2. A machine as claimed in Claim 1 in which the aperture in the end wall is sealingly fitted with a bush which permits free rotation of the shaft therein, the bush having an internal diameter which is not greater than a maximum diameter and an axial length which is not less than a minimum axial length, said maximum diameter and said minimum axial length together defining a restricted flame-proof path around the shaft in accordance with a regulation appertaining to the environment in which the machine is to be operated, there also being an electrically insulating barrier between the shaft and the end wall of the housing extending across the whole axial length of the cylindrical surface.

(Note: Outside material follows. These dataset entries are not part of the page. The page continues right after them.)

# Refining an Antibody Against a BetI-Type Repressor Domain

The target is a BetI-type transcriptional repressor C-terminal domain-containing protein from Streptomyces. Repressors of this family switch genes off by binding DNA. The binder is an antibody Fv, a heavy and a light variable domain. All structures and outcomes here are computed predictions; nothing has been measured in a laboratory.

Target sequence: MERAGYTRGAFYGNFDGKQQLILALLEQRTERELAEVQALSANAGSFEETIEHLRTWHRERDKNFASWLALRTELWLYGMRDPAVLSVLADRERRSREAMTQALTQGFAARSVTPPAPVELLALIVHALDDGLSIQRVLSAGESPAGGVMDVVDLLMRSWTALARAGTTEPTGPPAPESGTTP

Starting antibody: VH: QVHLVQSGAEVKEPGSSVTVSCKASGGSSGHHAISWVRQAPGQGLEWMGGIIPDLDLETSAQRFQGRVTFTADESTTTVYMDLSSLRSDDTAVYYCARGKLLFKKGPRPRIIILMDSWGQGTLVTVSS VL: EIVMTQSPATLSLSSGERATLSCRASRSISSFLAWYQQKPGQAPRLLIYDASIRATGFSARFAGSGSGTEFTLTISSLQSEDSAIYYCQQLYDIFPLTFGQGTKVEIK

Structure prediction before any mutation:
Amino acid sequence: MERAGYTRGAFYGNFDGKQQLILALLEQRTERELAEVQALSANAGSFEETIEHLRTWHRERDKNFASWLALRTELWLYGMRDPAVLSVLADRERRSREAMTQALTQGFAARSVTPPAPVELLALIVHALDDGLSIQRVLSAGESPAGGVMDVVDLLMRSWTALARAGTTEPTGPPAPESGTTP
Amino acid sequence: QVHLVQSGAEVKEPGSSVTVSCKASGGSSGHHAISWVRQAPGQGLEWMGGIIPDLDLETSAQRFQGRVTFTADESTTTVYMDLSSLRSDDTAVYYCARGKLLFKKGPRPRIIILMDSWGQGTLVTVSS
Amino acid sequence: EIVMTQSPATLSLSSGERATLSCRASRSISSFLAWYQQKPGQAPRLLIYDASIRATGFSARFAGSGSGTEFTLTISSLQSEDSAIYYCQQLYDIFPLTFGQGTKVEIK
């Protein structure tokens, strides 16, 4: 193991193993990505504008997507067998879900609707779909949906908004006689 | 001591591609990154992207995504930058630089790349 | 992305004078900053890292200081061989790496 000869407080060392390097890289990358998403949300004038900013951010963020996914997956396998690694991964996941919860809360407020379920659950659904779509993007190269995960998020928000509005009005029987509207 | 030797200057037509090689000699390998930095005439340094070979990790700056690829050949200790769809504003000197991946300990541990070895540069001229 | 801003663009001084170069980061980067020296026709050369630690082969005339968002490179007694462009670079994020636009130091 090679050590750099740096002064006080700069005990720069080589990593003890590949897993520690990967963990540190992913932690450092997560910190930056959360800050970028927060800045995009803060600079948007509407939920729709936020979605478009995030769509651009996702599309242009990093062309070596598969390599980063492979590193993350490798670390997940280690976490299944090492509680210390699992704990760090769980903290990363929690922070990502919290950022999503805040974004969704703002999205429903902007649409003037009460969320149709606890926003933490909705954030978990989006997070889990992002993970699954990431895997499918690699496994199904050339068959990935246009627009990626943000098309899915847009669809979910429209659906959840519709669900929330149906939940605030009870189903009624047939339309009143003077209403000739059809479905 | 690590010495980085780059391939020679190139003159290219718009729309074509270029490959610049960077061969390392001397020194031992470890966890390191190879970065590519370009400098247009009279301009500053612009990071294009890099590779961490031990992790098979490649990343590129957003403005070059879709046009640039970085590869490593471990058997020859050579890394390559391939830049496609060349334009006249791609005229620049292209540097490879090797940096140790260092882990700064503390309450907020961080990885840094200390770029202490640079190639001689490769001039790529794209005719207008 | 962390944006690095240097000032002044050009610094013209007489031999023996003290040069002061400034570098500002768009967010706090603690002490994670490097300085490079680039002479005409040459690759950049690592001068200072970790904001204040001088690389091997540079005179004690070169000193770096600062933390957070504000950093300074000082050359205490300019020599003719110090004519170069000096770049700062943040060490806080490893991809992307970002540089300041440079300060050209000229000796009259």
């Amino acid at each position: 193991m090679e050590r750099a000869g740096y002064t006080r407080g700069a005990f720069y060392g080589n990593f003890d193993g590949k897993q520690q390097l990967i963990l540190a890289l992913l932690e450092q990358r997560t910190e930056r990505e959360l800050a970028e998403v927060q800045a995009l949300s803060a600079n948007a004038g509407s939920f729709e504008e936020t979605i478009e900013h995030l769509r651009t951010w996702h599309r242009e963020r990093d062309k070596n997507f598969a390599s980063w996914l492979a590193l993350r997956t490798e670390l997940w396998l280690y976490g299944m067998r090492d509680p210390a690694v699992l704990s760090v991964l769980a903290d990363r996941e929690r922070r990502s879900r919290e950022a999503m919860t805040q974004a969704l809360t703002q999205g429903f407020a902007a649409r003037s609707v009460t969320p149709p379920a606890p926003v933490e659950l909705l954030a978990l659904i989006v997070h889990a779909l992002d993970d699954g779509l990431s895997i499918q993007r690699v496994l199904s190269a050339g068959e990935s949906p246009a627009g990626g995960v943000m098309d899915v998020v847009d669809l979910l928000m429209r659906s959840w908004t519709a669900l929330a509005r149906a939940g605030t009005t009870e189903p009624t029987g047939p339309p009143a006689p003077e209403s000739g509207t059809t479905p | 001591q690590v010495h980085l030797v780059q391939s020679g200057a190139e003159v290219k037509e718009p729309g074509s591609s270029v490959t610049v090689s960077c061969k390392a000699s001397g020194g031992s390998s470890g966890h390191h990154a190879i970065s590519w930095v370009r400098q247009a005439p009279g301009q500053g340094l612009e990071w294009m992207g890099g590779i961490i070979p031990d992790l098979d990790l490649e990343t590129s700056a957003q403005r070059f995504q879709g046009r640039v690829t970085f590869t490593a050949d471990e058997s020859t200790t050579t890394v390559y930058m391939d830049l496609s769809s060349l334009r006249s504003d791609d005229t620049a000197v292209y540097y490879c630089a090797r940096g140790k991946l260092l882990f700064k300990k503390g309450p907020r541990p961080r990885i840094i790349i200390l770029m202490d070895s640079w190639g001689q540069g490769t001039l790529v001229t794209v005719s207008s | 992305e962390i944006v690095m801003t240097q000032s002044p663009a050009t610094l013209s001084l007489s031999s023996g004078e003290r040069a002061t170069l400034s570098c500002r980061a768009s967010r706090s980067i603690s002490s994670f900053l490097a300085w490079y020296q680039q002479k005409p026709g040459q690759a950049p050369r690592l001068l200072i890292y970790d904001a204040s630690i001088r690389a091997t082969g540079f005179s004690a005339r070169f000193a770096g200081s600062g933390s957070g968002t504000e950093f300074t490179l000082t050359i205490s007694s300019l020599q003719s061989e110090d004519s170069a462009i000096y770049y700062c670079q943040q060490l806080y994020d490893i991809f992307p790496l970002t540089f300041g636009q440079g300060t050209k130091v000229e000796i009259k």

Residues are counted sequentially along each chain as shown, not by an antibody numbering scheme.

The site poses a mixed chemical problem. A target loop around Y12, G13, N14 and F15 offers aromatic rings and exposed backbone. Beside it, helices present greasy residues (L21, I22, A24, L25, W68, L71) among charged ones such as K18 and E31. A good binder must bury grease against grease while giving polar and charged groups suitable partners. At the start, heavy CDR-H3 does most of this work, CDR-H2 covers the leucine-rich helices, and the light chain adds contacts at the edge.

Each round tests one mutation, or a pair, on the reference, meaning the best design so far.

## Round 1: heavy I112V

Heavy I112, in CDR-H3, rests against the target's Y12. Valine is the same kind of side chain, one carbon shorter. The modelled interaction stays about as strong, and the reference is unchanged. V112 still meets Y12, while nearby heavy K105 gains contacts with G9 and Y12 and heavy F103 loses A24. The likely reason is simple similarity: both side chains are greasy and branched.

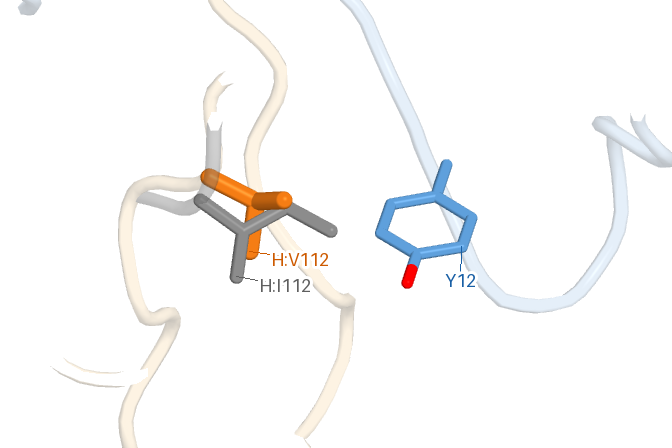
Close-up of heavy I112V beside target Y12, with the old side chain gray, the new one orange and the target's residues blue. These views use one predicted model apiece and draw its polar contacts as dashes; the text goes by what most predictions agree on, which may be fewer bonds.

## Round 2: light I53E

3. A machine as claimed in Claim 2 having an electrically insulating surface extending over the outer end face of the bush, the outer end surface of the end wall or the cylindrical surface of the shaft end outboard of the bush for a radial or axial distance respectively from the flame-proof path defined between the cylindrical surfaces of the bush or said end wall and the shaft end sufficient to prevent the establishment of a by-pass electrical path between the shaft and the end wall of the housing across the electrically insulating barrier as a result of the presence of a contaminant material externally of the end wall.

4. A rotary electrical machine constructed and arranged substantially as described herein with reference to either Figure 1 or Figure 2 of the accompanying drawings.